How to Interpret Results:
0: Indicates that the top wallets have no voting power, which is very unlikely but represents a theoretical extreme.
1: Indicates that the top wallets hold all the voting power, representing full centralization.
Numbers closer to 0: Indicate a more distributed voting power among all participants.
Numbers closer to 1: Indicate a higher concentration of voting power among the top wallets.
For example, if the VPCI is 0.9 for the top 10% of the wallets, it indicates that these wallets hold 90% of the voting power, which suggests a high degree of centralization. On the other hand, a VPCI of 0.2 would indicate that the top 10% of the wallets only hold 20% of the voting power, suggesting a more decentralized distribution.
The DAO Governance Asset Value (DGAV) serves as a valuable metric, but it is essential to acknowledge its limitations. Some of these limitations include the oversimplification of complex dynamics within a DAO, the potential susceptibility to manipulation by participants, and the challenge of assigning equal weight to factors that may have varying importance in different contexts. Furthermore, DGAV does not consider the composition of assets in the treasury, lacks a dynamic perspective, and overlooks qualitative aspects such as the quality of proposals and community sentiment.
Additionally, while DGAV focuses on governance participation, it may not fully capture the success factors of certain DAOs that rely on a core group of highly skilled contributors rather than broad voter participation. To obtain a more comprehensive understanding of a DAO's health and potential for success, it is crucial to complement DGAV with qualitative assessments, including the strategic vision of the DAO, community sentiment, and a holistic evaluation of both quantitative and qualitative aspects.
Moreover, it is important to recognize that the calculation of DGAV should be tailored on a case-by-case basis, considering the specifics of each DAO. For example, some DAOs might hold a high number of tokens (whether vested or non-vested), which makes the DAO itself the top holder. This has an influence on the calculation of the Voting Power Concentration Index (VPCI). In such cases, it might be prudent to exclude self-owned tokens from the calculation, but this exclusion should be clearly disclosed. Also, assumptions made during the calculation, such as what percentage of wallets to consider for voting power concentration, should be transparently communicated to provide context to the results.

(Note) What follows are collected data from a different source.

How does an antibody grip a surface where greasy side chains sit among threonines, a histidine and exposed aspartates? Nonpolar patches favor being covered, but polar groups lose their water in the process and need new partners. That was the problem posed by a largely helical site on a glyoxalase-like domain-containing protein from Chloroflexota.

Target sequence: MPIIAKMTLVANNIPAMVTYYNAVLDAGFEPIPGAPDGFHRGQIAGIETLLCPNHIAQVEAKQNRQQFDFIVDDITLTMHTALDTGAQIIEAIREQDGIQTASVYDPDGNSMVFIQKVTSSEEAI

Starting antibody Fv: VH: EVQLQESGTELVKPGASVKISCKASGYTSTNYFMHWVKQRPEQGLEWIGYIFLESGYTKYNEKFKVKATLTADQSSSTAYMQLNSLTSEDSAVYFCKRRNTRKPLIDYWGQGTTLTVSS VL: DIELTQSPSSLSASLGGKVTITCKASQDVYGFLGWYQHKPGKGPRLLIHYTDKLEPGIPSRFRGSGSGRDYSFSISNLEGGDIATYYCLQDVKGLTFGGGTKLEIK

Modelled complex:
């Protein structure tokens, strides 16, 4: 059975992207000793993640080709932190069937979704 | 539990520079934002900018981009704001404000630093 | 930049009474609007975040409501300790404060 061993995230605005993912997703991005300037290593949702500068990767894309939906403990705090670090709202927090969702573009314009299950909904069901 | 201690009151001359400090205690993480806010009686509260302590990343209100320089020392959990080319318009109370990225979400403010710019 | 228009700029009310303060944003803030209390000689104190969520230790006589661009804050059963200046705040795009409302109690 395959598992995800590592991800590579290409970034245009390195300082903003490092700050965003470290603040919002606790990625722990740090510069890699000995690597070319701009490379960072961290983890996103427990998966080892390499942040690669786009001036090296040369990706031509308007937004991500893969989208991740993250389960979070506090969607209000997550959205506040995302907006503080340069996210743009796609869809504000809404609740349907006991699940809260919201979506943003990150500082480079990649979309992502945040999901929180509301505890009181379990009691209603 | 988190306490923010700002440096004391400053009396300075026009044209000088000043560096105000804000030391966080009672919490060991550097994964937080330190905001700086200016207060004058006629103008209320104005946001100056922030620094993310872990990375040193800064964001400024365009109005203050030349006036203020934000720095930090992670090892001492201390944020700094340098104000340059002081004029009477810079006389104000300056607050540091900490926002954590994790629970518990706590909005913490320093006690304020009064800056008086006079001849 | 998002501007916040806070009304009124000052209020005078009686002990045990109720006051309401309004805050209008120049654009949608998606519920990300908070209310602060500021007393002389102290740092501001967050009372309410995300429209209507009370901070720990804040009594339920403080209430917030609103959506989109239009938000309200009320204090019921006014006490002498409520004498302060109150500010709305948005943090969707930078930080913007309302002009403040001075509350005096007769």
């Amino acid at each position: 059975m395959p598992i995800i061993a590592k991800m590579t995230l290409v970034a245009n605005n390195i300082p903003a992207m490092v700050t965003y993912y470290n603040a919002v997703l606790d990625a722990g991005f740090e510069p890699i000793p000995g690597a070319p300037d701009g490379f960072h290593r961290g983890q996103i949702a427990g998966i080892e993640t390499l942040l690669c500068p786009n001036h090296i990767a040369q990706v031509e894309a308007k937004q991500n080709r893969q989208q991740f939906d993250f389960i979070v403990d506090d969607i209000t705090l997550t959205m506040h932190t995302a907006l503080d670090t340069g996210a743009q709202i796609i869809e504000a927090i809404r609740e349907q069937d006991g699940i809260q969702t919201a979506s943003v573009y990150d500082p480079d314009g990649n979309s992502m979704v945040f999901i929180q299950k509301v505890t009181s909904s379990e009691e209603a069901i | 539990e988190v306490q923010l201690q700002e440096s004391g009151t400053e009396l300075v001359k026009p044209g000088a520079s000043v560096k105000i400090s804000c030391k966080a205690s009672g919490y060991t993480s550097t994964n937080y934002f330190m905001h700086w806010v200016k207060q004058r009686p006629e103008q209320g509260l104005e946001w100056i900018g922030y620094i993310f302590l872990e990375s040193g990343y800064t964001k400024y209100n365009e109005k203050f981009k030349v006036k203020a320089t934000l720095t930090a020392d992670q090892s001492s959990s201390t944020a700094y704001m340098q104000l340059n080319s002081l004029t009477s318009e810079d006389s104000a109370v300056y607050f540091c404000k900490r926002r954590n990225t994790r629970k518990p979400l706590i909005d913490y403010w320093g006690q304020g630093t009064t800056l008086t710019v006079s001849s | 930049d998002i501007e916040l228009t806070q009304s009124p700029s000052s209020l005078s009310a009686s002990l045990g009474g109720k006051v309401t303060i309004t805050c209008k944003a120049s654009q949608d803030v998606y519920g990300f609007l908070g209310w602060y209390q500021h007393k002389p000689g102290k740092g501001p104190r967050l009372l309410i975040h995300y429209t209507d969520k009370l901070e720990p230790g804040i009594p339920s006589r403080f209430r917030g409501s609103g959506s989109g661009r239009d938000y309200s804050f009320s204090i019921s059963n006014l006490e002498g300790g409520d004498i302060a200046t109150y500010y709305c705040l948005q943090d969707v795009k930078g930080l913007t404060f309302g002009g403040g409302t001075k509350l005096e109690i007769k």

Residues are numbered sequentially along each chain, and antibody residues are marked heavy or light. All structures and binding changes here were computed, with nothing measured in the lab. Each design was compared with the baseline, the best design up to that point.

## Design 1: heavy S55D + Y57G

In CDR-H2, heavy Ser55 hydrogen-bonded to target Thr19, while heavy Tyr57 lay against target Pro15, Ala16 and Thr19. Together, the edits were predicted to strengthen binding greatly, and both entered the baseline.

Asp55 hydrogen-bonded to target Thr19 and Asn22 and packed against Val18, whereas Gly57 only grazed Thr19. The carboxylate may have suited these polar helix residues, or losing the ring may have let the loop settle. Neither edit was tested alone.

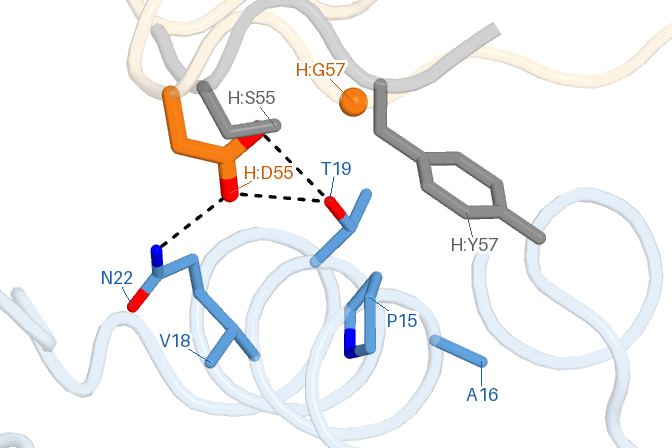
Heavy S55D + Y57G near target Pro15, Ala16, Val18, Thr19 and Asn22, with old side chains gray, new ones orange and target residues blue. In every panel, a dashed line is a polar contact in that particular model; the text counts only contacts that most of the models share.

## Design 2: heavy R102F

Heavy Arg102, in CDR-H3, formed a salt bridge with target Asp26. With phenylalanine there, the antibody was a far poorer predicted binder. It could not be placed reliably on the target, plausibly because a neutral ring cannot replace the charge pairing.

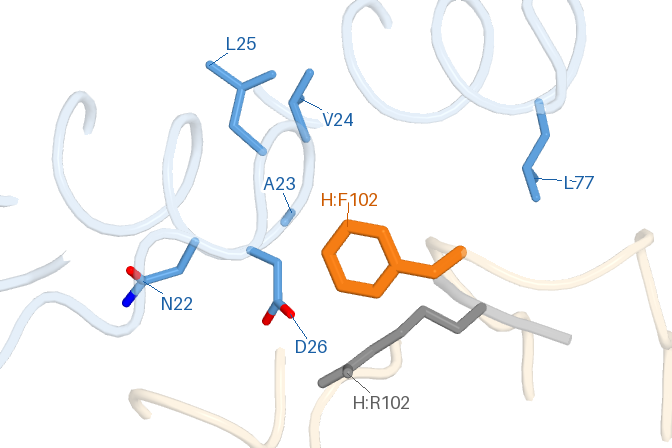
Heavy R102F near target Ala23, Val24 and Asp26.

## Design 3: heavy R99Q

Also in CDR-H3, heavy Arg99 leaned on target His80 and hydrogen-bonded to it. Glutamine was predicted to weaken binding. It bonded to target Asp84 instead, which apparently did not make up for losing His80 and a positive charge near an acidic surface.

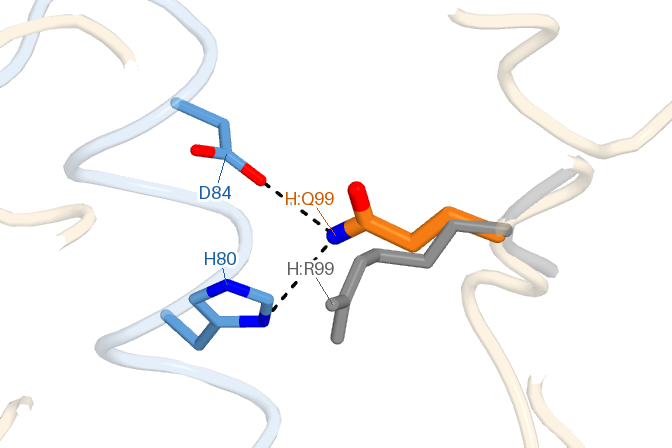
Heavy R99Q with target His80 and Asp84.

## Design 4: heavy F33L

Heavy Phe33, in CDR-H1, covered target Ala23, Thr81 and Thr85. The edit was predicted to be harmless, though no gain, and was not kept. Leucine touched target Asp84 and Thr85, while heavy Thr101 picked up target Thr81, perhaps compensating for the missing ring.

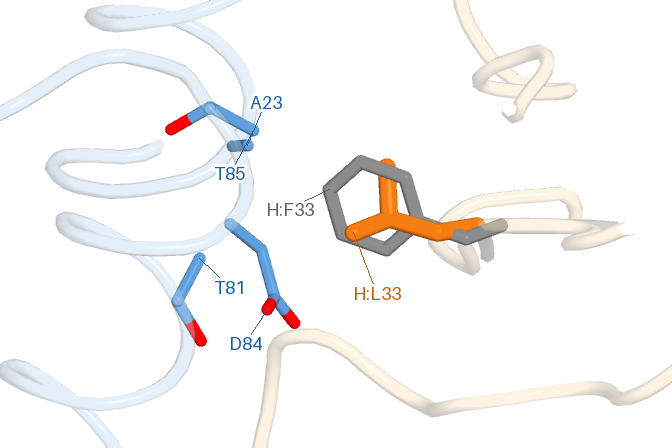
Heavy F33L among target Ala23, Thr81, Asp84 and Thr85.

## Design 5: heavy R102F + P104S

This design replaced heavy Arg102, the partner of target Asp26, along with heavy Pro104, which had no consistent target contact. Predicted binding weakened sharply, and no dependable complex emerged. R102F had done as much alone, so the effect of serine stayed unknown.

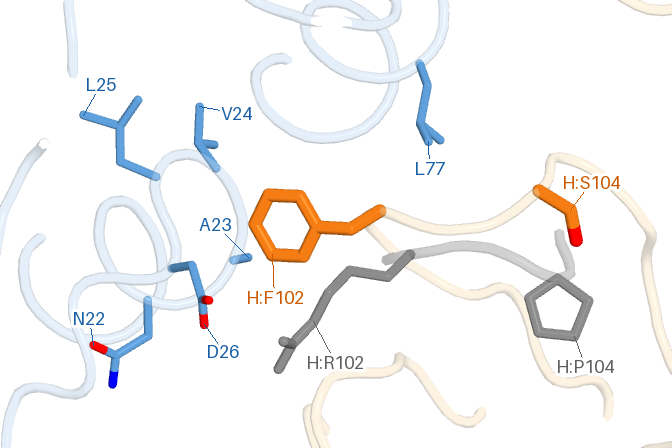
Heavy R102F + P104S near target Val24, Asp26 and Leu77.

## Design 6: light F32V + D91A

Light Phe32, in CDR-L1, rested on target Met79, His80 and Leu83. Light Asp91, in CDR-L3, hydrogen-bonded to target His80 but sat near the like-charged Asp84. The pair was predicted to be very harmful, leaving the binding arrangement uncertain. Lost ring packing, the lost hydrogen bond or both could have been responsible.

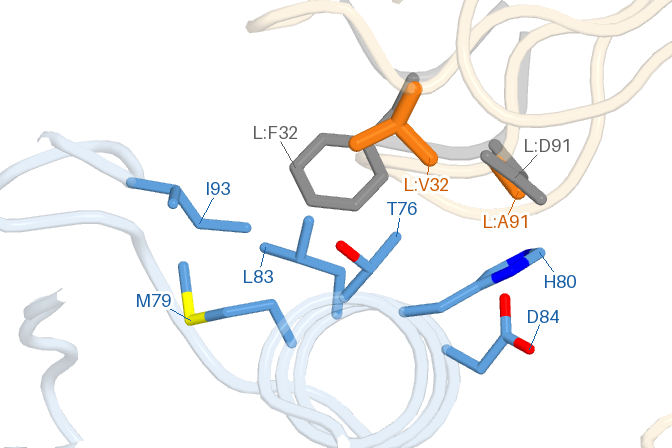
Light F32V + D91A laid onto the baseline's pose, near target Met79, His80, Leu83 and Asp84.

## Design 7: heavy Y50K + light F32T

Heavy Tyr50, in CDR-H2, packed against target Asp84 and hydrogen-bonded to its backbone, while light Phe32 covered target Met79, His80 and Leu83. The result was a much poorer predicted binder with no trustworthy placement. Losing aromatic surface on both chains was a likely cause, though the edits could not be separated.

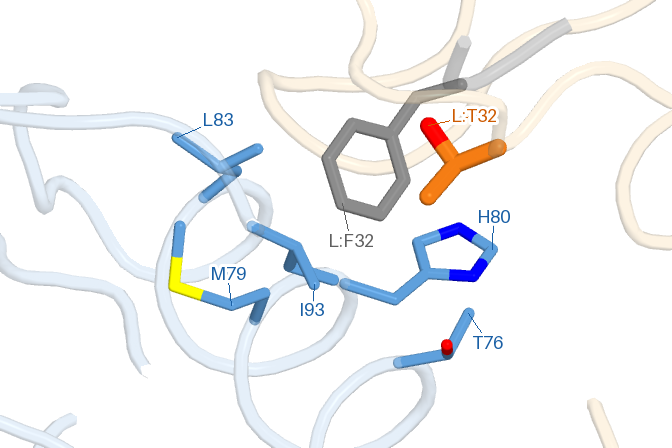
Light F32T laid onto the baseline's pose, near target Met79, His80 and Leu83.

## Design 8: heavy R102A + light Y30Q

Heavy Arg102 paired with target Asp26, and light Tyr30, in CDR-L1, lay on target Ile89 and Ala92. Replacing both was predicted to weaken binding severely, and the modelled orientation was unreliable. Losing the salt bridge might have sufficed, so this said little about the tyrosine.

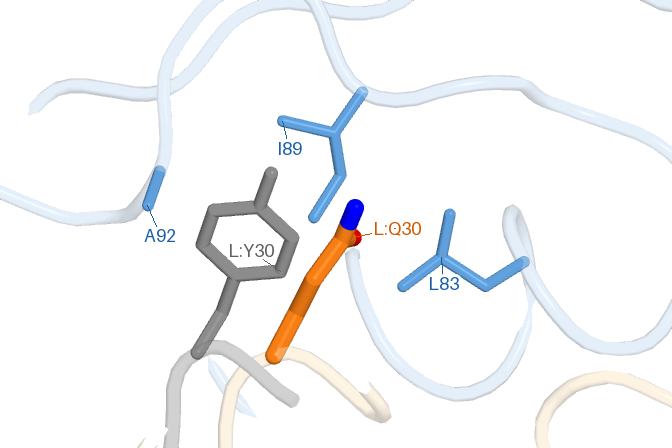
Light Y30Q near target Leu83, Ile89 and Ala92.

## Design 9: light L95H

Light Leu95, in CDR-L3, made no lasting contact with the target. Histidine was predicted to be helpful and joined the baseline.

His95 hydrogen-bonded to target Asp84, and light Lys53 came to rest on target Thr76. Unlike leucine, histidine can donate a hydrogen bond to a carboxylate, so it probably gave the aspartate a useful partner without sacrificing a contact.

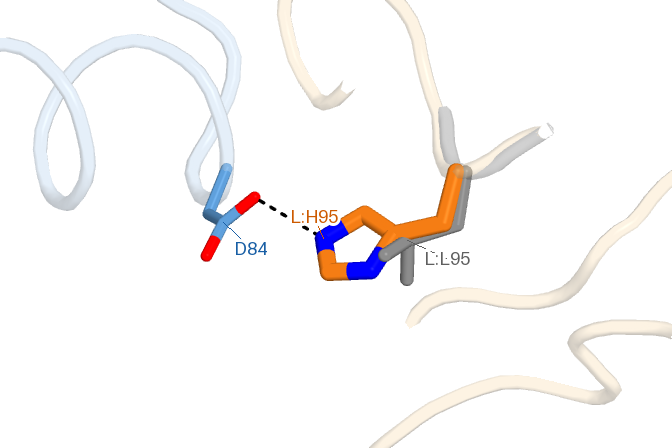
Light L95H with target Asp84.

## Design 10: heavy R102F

In conclusion, DGAV should be considered as part of a broader analysis that incorporates other metrics and qualitative information. By utilizing a multidimensional approach, stakeholders can gain a more nuanced understanding of a DAO's overall health and make informed decisions based on a comprehensive evaluation of its strengths, weaknesses, and potential for long-term success. Transparency in the assumptions and considerations made during the calculation of DGAV is key to ensuring that this metric accurately reflects the governance health of a DAO.
DAOs are revolutionizing collaboration and decision-making, powered by blockchain technology. They offer transparency, security, and efficiency in operations.
Despite the flourishing DAO ecosystem, a significant challenge remains: the majority of metrics generated by DAOs are overlooked or not thoroughly analyzed, failing to comprehensively capture and interpret the abundance of onchain data they produce.
The DAO dimensions of Treasury, Governance, and Holders, explored in this article, provide valuable insights into the distinct dynamics within each DAO and capture a significant portion of their activities and should be analysed in a multidimensional approach.
Adopting a multidimensional approach and using composite metrics is crucial for a comprehensive understanding of DAOs.
The DAO Governance Asset Value (DGAV) is as a composite metric that considers financial resources, participation levels, and voting power distribution.
By embracing a holistic multidimensional approach to analyse DAOs activity, stakeholders can make better informed decisions and steer the DAOs according to its needs or problems.